(RECORD EXTRACTS begins)

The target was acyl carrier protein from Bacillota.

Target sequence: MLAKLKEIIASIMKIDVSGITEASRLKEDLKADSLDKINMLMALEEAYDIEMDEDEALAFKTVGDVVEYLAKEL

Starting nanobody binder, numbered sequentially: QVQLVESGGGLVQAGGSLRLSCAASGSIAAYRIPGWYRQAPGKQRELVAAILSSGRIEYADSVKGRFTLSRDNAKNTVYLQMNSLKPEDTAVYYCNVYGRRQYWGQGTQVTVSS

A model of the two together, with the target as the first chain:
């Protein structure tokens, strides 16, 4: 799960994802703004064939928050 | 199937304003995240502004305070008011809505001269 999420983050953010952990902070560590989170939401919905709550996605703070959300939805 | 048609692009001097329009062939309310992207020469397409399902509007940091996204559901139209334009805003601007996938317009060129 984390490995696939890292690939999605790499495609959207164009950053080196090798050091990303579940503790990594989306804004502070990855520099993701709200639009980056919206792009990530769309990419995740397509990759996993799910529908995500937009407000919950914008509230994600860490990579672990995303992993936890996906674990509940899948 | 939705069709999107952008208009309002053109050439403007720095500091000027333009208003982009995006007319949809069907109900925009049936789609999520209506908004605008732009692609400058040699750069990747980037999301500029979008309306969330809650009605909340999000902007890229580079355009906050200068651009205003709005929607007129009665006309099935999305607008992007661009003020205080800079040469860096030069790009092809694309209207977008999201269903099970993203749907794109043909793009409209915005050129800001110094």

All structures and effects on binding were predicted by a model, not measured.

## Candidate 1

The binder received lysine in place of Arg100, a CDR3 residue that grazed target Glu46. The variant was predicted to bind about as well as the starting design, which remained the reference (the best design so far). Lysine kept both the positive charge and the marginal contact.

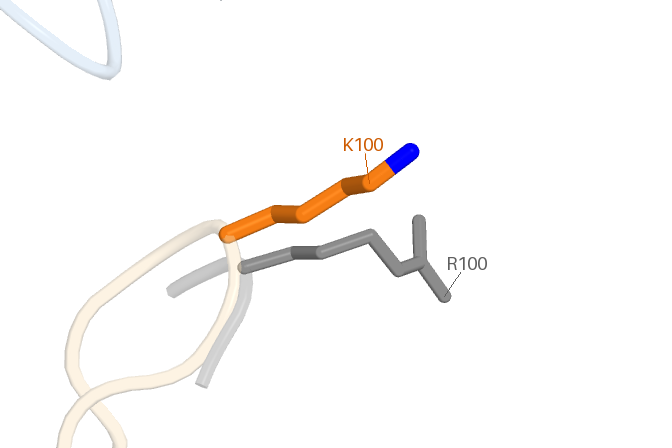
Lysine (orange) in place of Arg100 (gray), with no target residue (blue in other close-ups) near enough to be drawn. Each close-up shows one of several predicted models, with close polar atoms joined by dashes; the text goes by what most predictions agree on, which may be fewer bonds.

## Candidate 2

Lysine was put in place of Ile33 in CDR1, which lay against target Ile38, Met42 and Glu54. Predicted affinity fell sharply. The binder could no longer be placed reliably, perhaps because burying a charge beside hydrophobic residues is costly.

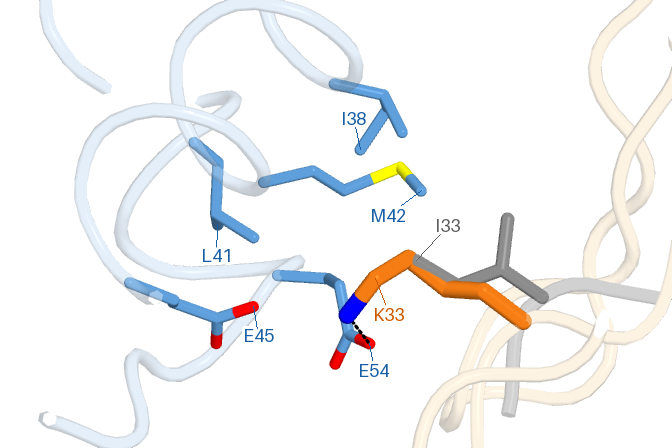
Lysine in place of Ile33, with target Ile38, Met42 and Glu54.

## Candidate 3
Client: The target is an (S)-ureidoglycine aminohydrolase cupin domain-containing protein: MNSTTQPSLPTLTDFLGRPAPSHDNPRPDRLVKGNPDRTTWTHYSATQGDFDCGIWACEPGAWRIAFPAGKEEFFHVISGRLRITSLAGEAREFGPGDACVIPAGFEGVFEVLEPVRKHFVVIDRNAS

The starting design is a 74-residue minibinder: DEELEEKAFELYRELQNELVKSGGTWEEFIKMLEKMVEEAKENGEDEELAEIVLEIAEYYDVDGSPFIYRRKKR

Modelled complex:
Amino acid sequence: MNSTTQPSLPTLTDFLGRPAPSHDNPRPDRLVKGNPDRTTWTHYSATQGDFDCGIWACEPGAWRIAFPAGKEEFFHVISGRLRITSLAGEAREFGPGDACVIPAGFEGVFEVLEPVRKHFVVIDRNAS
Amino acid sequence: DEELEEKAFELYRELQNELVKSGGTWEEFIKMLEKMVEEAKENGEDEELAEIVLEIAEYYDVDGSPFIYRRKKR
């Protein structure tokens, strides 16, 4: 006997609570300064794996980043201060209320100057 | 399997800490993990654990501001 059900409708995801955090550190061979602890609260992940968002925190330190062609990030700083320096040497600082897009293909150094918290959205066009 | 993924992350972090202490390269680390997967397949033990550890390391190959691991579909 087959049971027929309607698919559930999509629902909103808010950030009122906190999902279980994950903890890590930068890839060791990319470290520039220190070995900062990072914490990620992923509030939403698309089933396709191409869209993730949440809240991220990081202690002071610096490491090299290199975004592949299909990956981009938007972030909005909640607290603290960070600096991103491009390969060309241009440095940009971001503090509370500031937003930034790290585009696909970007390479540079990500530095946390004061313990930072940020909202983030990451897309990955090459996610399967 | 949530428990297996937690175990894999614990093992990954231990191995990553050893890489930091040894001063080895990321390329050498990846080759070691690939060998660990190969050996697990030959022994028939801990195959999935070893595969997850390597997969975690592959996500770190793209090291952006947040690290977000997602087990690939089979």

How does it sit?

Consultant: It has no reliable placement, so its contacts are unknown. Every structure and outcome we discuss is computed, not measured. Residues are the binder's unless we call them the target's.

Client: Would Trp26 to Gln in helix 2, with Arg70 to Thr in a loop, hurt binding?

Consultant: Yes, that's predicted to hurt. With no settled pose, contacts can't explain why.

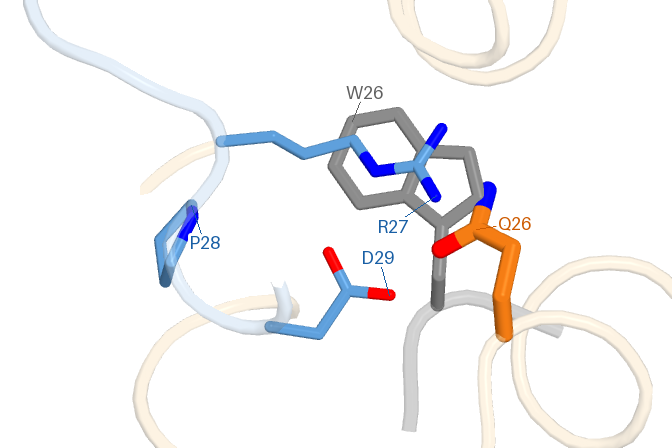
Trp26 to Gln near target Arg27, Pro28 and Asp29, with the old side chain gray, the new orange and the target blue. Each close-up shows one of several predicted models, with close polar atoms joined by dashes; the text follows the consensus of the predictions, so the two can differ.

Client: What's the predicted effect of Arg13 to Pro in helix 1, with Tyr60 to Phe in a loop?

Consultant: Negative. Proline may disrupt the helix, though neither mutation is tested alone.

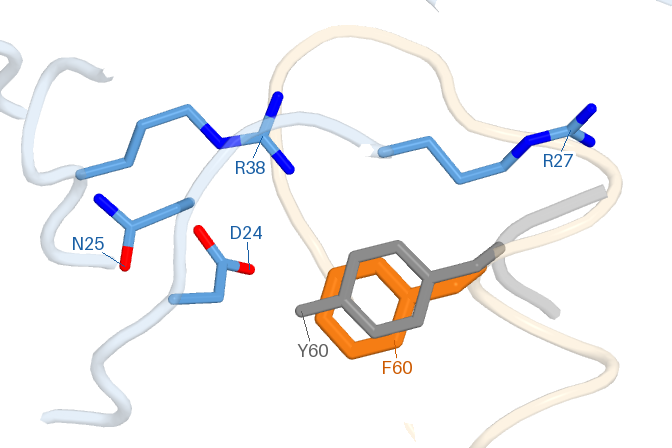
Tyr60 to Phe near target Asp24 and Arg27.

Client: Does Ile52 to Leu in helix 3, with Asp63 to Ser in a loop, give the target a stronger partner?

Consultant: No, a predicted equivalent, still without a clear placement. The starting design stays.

(RECORD EXTRACTS ends)

WHAT YOU ARE ASKED TO DO:
Each entry is to be given again exactly as it stands, with its pictures removed.

RESPONSE TO THIS EXERCISE:
The target was acyl carrier protein from Bacillota.

Target sequence: MLAKLKEIIASIMKIDVSGITEASRLKEDLKADSLDKINMLMALEEAYDIEMDEDEALAFKTVGDVVEYLAKEL

Starting nanobody binder, numbered sequentially: QVQLVESGGGLVQAGGSLRLSCAASGSIAAYRIPGWYRQAPGKQRELVAAILSSGRIEYADSVKGRFTLSRDNAKNTVYLQMNSLKPEDTAVYYCNVYGRRQYWGQGTQVTVSS

A model of the two together, with the target as the first chain:
């Protein structure tokens, strides 16, 4: 799960994802703004064939928050 | 199937304003995240502004305070008011809505001269 999420983050953010952990902070560590989170939401919905709550996605703070959300939805 | 048609692009001097329009062939309310992207020469397409399902509007940091996204559901139209334009805003601007996938317009060129 984390490995696939890292690939999605790499495609959207164009950053080196090798050091990303579940503790990594989306804004502070990855520099993701709200639009980056919206792009990530769309990419995740397509990759996993799910529908995500937009407000919950914008509230994600860490990579672990995303992993936890996906674990509940899948 | 939705069709999107952008208009309002053109050439403007720095500091000027333009208003982009995006007319949809069907109900925009049936789609999520209506908004605008732009692609400058040699750069990747980037999301500029979008309306969330809650009605909340999000902007890229580079355009906050200068651009205003709005929607007129009665006309099935999305607008992007661009003020205080800079040469860096030069790009092809694309209207977008999201269903099970993203749907794109043909793009409209915005050129800001110094």

All structures and effects on binding were predicted by a model, not measured.

## Candidate 1

The binder received lysine in place of Arg100, a CDR3 residue that grazed target Glu46. The variant was predicted to bind about as well as the starting design, which remained the reference (the best design so far). Lysine kept both the positive charge and the marginal contact.

Lysine (orange) in place of Arg100 (gray), with no target residue (blue in other close-ups) near enough to be drawn. Each close-up shows one of several predicted models, with close polar atoms joined by dashes; the text goes by what most predictions agree on, which may be fewer bonds.

## Candidate 2

Lysine was put in place of Ile33 in CDR1, which lay against target Ile38, Met42 and Glu54. Predicted affinity fell sharply. The binder could no longer be placed reliably, perhaps because burying a charge beside hydrophobic residues is costly.

Lysine in place of Ile33, with target Ile38, Met42 and Glu54.

## Candidate 3
Client: The target is an (S)-ureidoglycine aminohydrolase cupin domain-containing protein: MNSTTQPSLPTLTDFLGRPAPSHDNPRPDRLVKGNPDRTTWTHYSATQGDFDCGIWACEPGAWRIAFPAGKEEFFHVISGRLRITSLAGEAREFGPGDACVIPAGFEGVFEVLEPVRKHFVVIDRNAS

The starting design is a 74-residue minibinder: DEELEEKAFELYRELQNELVKSGGTWEEFIKMLEKMVEEAKENGEDEELAEIVLEIAEYYDVDGSPFIYRRKKR

Modelled complex:
Amino acid sequence: MNSTTQPSLPTLTDFLGRPAPSHDNPRPDRLVKGNPDRTTWTHYSATQGDFDCGIWACEPGAWRIAFPAGKEEFFHVISGRLRITSLAGEAREFGPGDACVIPAGFEGVFEVLEPVRKHFVVIDRNAS
Amino acid sequence: DEELEEKAFELYRELQNELVKSGGTWEEFIKMLEKMVEEAKENGEDEELAEIVLEIAEYYDVDGSPFIYRRKKR
């Protein structure tokens, strides 16, 4: 006997609570300064794996980043201060209320100057 | 399997800490993990654990501001 059900409708995801955090550190061979602890609260992940968002925190330190062609990030700083320096040497600082897009293909150094918290959205066009 | 993924992350972090202490390269680390997967397949033990550890390391190959691991579909 087959049971027929309607698919559930999509629902909103808010950030009122906190999902279980994950903890890590930068890839060791990319470290520039220190070995900062990072914490990620992923509030939403698309089933396709191409869209993730949440809240991220990081202690002071610096490491090299290199975004592949299909990956981009938007972030909005909640607290603290960070600096991103491009390969060309241009440095940009971001503090509370500031937003930034790290585009696909970007390479540079990500530095946390004061313990930072940020909202983030990451897309990955090459996610399967 | 949530428990297996937690175990894999614990093992990954231990191995990553050893890489930091040894001063080895990321390329050498990846080759070691690939060998660990190969050996697990030959022994028939801990195959999935070893595969997850390597997969975690592959996500770190793209090291952006947040690290977000997602087990690939089979």

How does it sit?

Consultant: It has no reliable placement, so its contacts are unknown. Every structure and outcome we discuss is computed, not measured. Residues are the binder's unless we call them the target's.

Client: Would Trp26 to Gln in helix 2, with Arg70 to Thr in a loop, hurt binding?

Consultant: Yes, that's predicted to hurt. With no settled pose, contacts can't explain why.

Trp26 to Gln near target Arg27, Pro28 and Asp29, with the old side chain gray, the new orange and the target blue. Each close-up shows one of several predicted models, with close polar atoms joined by dashes; the text follows the consensus of the predictions, so the two can differ.

Client: What's the predicted effect of Arg13 to Pro in helix 1, with Tyr60 to Phe in a loop?

Consultant: Negative. Proline may disrupt the helix, though neither mutation is tested alone.

Tyr60 to Phe near target Asp24 and Arg27.

Client: Does Ile52 to Leu in helix 3, with Asp63 to Ser in a loop, give the target a stronger partner?

Consultant: No, a predicted equivalent, still without a clear placement. The starting design stays.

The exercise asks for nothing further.